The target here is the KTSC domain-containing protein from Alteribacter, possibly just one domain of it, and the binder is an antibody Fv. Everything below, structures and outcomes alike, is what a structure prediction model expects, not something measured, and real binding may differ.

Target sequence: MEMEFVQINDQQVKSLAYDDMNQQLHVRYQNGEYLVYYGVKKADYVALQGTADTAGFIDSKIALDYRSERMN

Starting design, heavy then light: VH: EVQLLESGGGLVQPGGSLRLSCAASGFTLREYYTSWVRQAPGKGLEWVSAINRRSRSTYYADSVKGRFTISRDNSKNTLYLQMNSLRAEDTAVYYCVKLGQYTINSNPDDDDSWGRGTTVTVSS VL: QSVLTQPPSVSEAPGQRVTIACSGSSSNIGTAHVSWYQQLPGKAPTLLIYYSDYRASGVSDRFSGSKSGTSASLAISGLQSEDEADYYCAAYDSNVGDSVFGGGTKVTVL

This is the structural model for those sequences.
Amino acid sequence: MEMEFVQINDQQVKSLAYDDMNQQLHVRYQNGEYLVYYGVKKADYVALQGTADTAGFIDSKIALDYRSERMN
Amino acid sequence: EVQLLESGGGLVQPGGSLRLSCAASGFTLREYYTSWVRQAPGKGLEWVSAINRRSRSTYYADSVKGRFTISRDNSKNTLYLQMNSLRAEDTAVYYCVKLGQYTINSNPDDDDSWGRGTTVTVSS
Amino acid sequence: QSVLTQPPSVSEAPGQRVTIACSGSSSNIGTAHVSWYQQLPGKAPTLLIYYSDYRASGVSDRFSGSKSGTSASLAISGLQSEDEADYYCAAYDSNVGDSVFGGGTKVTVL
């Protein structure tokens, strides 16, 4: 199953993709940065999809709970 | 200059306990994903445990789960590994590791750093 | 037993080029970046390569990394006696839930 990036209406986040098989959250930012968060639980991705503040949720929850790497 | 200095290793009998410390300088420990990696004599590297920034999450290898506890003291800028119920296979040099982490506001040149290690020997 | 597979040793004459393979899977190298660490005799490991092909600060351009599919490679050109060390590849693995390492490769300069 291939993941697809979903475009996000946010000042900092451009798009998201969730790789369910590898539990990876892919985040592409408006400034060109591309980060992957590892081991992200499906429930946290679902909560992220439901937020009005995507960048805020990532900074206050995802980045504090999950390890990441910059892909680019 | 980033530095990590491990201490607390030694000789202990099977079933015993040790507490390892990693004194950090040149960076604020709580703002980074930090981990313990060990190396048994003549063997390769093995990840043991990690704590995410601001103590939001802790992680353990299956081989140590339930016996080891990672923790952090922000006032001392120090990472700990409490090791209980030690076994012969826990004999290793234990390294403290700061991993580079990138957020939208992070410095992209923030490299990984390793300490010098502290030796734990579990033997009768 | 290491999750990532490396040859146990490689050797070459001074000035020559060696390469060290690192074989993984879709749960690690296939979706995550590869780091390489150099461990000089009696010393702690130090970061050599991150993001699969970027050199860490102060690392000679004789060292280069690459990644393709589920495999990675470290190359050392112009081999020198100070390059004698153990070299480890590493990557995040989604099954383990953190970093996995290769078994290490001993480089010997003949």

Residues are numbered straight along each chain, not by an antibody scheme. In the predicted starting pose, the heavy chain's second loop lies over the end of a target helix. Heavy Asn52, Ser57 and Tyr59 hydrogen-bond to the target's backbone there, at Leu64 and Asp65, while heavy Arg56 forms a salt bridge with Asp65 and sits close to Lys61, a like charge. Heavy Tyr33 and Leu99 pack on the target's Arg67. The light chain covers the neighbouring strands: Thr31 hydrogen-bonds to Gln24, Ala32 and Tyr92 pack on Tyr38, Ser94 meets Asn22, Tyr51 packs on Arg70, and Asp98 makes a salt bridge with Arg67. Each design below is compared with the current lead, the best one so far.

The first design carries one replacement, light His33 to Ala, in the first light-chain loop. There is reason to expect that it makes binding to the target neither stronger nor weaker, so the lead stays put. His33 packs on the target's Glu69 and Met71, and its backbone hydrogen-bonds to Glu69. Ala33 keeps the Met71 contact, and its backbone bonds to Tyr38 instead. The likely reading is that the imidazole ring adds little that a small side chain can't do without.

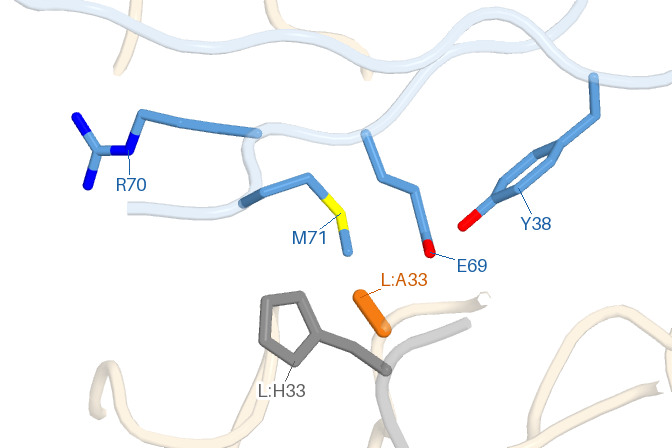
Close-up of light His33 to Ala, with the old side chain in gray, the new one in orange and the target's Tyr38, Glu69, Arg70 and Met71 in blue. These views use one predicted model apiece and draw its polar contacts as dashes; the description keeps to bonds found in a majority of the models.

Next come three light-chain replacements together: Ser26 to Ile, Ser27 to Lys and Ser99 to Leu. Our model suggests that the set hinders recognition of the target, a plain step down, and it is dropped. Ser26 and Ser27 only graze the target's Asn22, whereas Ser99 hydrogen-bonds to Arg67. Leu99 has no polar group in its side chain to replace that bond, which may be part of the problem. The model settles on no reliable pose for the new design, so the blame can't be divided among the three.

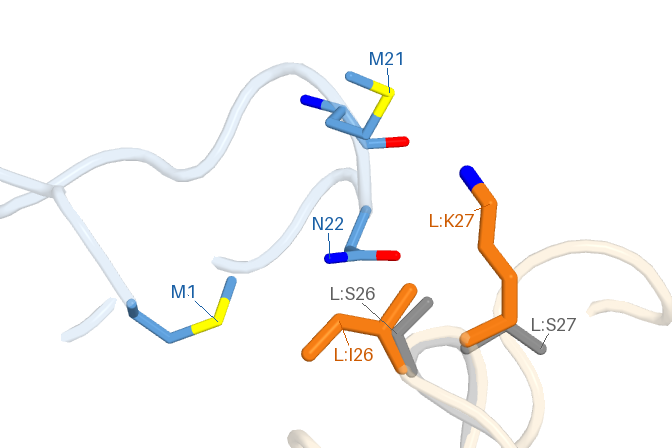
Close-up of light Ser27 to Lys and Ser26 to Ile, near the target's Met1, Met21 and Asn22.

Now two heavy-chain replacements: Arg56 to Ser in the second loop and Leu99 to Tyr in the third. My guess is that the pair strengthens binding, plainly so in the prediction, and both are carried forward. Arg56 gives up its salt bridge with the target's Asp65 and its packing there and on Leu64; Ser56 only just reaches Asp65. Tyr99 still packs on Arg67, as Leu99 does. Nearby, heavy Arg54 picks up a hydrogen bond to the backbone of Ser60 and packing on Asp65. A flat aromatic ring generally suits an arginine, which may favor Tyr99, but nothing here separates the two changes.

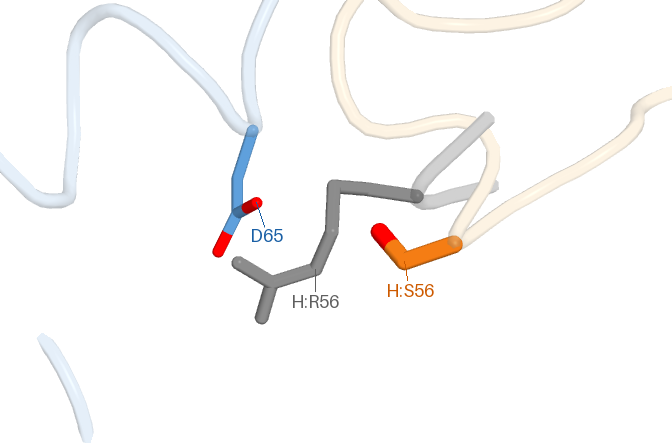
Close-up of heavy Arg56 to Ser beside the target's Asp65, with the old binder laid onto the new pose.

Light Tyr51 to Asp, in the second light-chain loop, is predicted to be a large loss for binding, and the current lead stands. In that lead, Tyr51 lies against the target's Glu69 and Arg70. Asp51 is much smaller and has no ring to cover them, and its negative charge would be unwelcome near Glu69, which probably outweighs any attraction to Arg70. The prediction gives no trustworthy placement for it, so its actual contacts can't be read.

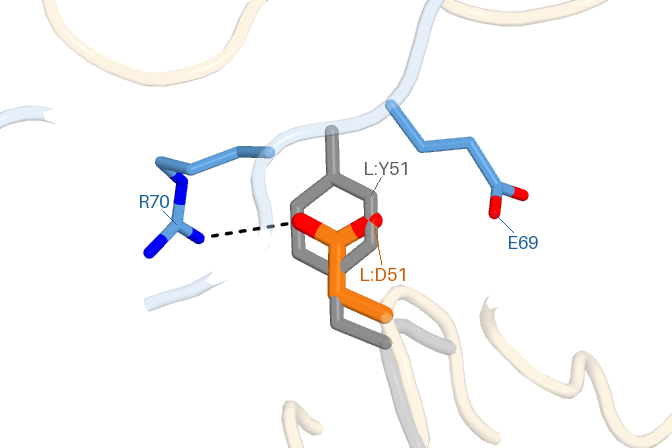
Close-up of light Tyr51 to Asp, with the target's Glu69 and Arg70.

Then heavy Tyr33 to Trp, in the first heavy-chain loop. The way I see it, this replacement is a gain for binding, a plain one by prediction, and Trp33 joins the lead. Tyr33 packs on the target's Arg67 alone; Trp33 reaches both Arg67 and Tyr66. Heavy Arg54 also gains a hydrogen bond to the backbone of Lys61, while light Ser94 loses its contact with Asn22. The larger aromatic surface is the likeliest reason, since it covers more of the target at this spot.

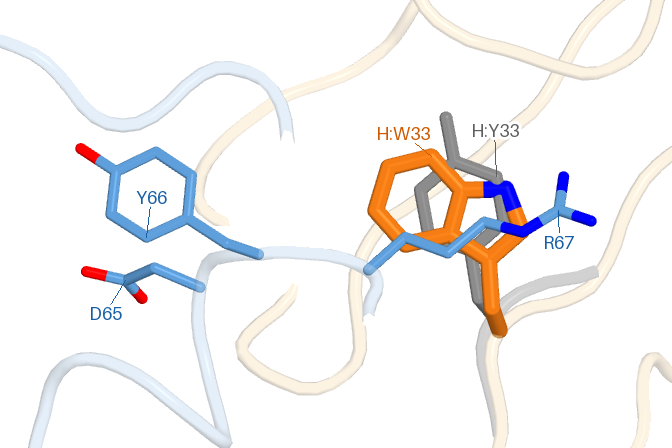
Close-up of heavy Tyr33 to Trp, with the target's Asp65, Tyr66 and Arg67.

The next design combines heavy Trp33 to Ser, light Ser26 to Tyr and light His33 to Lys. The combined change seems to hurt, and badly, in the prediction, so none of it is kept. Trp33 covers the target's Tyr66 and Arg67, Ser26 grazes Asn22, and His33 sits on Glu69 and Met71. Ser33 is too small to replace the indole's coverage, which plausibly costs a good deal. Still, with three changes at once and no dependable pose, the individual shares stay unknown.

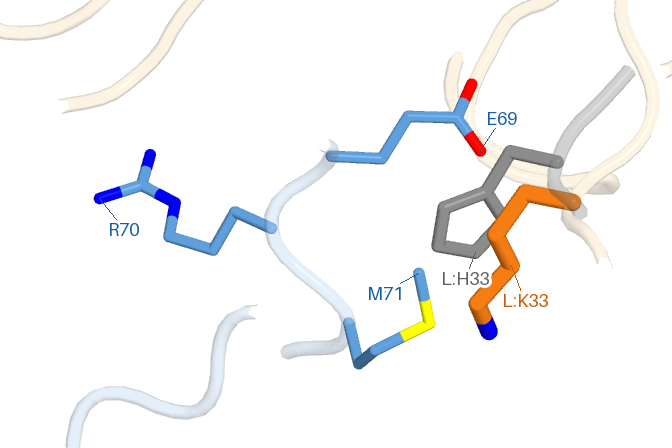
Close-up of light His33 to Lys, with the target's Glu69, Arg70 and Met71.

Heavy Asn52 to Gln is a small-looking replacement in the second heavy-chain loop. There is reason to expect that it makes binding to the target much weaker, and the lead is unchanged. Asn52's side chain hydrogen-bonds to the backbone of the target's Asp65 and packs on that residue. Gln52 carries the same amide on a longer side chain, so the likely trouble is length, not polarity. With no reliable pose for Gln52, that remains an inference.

Exercise -
The material above holds pictures; leave them out and set down exactly the lines from the line with "Residues are numbered" to the line with "Close-up of light His33 to Ala, with", both included.

Exercise result -
Residues are numbered straight along each chain, not by an antibody scheme. In the predicted starting pose, the heavy chain's second loop lies over the end of a target helix. Heavy Asn52, Ser57 and Tyr59 hydrogen-bond to the target's backbone there, at Leu64 and Asp65, while heavy Arg56 forms a salt bridge with Asp65 and sits close to Lys61, a like charge. Heavy Tyr33 and Leu99 pack on the target's Arg67. The light chain covers the neighbouring strands: Thr31 hydrogen-bonds to Gln24, Ala32 and Tyr92 pack on Tyr38, Ser94 meets Asn22, Tyr51 packs on Arg70, and Asp98 makes a salt bridge with Arg67. Each design below is compared with the current lead, the best one so far.

The first design carries one replacement, light His33 to Ala, in the first light-chain loop. There is reason to expect that it makes binding to the target neither stronger nor weaker, so the lead stays put. His33 packs on the target's Glu69 and Met71, and its backbone hydrogen-bonds to Glu69. Ala33 keeps the Met71 contact, and its backbone bonds to Tyr38 instead. The likely reading is that the imidazole ring adds little that a small side chain can't do without.

Close-up of light His33 to Ala, with the old side chain in gray, the new one in orange and the target's Tyr38, Glu69, Arg70 and Met71 in blue. These views use one predicted model apiece and draw its polar contacts as dashes; the description keeps to bonds found in a majority of the models.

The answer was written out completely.